Growing Understanding



To fulfill requirements to become a Master Gardener, interns are required to complete an educational component with passing grades. So it is back to school for me. 

As my first course,  I chose Soils and Plant Growth, from the University of Guelph. One of the assignments is to observe plants over a period of weeks as they transform from seed to flower. I was looking forward to planting something in the dead of winter and headed to the East End garden centre to pick up supplies.

The shelves were bare, so I wondered how long the seeds had been on the shelf and hoped my Red Gems were viable. It would take 7-10 days for me to find out, as the seeds took their time to germinate.

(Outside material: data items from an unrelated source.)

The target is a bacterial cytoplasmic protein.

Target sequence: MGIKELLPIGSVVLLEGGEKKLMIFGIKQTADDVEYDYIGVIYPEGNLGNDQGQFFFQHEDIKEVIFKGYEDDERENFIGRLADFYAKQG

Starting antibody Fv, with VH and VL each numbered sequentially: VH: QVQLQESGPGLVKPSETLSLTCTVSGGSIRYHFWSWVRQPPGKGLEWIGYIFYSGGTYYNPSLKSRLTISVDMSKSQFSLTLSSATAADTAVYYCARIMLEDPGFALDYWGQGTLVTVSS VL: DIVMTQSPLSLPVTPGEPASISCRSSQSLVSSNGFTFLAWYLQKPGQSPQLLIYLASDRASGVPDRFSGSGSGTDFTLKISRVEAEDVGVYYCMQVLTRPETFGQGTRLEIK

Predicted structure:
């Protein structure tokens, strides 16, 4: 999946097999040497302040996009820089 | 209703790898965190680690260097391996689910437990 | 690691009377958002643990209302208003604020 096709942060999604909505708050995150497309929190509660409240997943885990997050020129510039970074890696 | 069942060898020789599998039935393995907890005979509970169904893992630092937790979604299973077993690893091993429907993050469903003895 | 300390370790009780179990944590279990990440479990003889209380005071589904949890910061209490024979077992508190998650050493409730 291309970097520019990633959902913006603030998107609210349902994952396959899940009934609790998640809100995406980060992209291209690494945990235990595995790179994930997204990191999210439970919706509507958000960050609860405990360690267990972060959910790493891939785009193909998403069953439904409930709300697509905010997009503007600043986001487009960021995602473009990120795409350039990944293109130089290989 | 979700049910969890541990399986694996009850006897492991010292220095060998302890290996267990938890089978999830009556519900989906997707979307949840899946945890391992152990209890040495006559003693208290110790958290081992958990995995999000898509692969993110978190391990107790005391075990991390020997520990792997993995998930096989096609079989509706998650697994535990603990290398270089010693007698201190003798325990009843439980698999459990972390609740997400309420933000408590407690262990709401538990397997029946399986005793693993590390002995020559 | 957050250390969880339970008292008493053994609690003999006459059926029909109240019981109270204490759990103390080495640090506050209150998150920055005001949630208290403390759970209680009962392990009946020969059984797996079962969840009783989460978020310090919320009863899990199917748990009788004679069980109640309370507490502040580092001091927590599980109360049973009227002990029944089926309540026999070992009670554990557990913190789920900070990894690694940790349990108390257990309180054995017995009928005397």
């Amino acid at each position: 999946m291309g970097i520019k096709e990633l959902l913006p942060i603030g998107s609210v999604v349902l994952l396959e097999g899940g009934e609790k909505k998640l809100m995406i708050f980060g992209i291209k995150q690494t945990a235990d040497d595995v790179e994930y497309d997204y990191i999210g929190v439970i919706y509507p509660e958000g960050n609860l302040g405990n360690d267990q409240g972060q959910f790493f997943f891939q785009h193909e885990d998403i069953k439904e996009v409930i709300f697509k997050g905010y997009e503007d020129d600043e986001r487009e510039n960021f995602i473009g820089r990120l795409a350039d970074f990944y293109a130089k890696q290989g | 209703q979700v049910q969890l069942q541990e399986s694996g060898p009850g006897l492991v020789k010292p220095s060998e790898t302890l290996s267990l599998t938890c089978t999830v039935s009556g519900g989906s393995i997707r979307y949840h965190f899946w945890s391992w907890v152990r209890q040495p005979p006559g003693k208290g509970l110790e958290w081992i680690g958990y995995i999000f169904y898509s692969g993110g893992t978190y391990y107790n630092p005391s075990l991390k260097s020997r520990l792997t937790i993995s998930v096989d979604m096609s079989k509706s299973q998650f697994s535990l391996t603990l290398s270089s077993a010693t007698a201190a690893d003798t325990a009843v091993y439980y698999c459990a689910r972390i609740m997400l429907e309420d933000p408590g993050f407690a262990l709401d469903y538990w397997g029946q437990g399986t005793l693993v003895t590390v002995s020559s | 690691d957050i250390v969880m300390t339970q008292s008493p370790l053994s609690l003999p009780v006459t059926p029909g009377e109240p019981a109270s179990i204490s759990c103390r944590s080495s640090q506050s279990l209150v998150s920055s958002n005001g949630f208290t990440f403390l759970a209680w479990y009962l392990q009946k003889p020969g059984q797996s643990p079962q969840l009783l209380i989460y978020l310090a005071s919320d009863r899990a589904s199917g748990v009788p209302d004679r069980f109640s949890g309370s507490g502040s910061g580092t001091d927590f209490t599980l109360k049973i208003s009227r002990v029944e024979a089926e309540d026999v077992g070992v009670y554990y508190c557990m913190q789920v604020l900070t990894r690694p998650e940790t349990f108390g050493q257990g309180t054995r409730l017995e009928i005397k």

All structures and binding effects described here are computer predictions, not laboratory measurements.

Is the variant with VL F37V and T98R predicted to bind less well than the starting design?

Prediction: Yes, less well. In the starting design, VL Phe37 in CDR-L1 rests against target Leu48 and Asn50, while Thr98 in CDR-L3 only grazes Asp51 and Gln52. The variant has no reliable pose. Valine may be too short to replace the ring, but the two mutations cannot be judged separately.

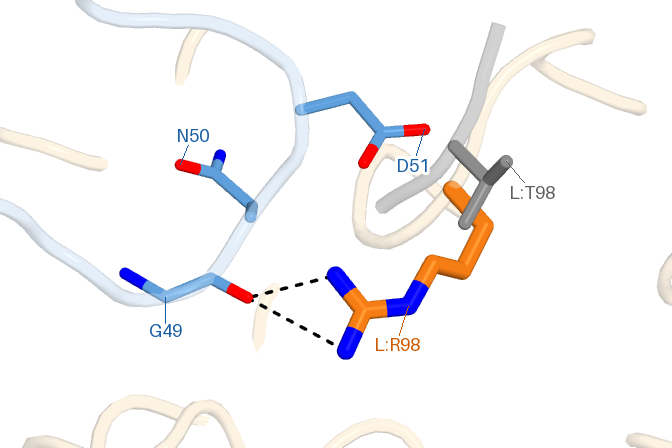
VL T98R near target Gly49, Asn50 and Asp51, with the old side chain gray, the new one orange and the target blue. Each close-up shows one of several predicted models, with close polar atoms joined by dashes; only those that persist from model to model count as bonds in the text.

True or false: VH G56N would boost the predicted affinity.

positioned the pots in my kitchen where they would get the morning sun. Through the window I could see my back garden buried in snow. Were the pots too close to the cold?

Ah! The seeds eventually worked their magic and eight days later sprouts were emerging! During the second week I took photos of each seedling as they made their first appearance.

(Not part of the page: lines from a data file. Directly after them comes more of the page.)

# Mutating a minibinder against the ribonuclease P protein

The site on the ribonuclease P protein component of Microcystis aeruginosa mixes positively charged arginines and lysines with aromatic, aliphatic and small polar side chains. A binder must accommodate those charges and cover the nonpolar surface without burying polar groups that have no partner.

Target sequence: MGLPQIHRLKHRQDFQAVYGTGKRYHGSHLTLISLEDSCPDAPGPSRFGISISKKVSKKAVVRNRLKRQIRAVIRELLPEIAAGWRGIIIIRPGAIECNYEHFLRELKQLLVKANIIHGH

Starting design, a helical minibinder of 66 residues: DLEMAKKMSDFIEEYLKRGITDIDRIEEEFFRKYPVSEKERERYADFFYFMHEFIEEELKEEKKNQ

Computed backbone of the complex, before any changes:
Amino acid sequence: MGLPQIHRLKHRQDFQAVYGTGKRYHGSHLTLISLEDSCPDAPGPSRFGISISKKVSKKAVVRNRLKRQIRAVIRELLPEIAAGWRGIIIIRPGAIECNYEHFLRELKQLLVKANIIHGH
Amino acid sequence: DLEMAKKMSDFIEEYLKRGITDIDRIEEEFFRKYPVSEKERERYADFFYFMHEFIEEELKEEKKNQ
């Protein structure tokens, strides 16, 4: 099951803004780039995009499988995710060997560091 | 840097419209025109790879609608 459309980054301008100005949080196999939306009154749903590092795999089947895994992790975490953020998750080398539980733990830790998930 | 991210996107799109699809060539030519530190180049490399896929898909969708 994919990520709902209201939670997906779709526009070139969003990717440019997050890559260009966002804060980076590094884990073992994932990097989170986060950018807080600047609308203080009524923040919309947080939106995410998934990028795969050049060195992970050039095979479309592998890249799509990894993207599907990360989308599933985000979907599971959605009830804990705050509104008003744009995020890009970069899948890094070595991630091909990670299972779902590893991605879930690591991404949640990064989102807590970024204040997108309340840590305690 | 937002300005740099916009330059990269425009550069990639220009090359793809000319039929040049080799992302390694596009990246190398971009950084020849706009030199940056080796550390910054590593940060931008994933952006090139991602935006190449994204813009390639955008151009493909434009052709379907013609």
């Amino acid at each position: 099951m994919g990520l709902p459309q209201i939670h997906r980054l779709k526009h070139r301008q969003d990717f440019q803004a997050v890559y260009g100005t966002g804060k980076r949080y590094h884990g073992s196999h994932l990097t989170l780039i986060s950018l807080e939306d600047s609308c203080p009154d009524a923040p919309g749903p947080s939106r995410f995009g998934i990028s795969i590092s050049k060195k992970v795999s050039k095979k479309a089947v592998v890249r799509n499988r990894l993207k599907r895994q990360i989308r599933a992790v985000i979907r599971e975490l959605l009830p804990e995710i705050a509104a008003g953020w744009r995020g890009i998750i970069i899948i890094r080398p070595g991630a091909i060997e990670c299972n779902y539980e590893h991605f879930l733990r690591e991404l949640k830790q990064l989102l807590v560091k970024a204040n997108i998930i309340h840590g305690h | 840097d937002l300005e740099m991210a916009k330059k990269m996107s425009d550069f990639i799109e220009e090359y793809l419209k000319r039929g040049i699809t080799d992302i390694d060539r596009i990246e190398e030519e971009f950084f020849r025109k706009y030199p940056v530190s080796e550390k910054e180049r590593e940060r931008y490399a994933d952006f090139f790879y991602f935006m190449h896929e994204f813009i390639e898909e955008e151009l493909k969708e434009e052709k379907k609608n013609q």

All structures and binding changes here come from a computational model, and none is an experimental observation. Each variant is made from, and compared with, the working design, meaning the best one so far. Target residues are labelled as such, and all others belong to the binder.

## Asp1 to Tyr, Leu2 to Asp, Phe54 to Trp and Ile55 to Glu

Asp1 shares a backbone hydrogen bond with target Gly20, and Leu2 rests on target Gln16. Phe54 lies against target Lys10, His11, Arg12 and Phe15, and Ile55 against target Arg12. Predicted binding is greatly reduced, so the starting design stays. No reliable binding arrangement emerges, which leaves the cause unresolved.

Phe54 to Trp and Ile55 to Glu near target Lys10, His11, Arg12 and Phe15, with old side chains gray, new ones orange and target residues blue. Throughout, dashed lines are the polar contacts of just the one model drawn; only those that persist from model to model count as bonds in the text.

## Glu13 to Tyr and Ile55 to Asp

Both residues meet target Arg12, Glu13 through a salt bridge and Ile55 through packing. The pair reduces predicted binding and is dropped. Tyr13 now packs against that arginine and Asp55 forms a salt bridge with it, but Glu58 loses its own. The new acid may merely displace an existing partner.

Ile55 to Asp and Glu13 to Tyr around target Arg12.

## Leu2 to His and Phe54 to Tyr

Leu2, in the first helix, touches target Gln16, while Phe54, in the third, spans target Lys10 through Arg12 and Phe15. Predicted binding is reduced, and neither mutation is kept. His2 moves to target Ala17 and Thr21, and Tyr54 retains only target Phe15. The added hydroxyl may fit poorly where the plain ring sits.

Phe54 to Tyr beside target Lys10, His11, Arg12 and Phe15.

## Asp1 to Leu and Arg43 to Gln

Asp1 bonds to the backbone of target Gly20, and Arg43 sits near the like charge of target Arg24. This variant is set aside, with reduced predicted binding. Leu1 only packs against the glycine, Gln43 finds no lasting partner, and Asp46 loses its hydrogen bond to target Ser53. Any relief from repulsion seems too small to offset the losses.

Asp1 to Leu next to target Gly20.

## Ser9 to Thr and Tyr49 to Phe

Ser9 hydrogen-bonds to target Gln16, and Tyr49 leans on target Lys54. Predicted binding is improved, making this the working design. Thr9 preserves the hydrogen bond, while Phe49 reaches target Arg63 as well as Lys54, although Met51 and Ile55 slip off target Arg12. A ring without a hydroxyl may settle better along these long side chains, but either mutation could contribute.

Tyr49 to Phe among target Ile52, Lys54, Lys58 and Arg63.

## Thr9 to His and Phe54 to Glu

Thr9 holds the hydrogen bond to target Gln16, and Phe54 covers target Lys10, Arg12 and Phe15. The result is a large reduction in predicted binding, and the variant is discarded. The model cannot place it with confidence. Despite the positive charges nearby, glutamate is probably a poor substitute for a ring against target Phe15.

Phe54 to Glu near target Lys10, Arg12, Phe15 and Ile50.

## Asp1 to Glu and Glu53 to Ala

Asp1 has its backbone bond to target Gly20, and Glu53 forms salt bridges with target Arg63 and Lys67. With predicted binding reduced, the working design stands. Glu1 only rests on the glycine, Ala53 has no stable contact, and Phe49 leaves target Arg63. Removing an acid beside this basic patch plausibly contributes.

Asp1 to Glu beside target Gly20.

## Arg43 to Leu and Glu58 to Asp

They doubled in height within a day; and then again. 

Meanwhile, the course progressed. I haven't taken a science course since high school and to say it's not coming easy would be something of an understatement. Do I really need to know the formula for respiration? Details of cell division? 

Yet the way the stems were growing and splitting reminded me of the complex cell division and reproduction, (mitosis and meiosis), that was taking place within the plant membranes. I learned most plants have between five and 30 chromosomes. If we were to measure the length of DNA in all the chromosomes of a single cell, they could be 10-20 meters long. Wow!

Respiration and photosynthesis are essential to all life on earth. Plants would not exist without them, and we would not exist without plants.

I diligently memorized the formulae for respiration and photosynthesis, and then woke up one morning with the realization that the six carbon dioxide molecules and six drinkable water molecules (C6H1206 + 602) that resulted at the end of photosynthesis were the same string that began the process of respiration. Revelation! How did people figure this all out in the first place?

As Robin Wall Kimmerer so eloquently puts it in her book Braiding Sweetgrass, “The very facts of the world are a poem… Respiration - the source of energy that lets us farm and dance and speak. The breath of plants gives life to animals and the breath of animals gives life to plants.”

While it’s true you don’t need in-depth knowledge of biology to plant a seed and watch as it pokes its way through the soil, learning more about how plants grow only increases my wonder.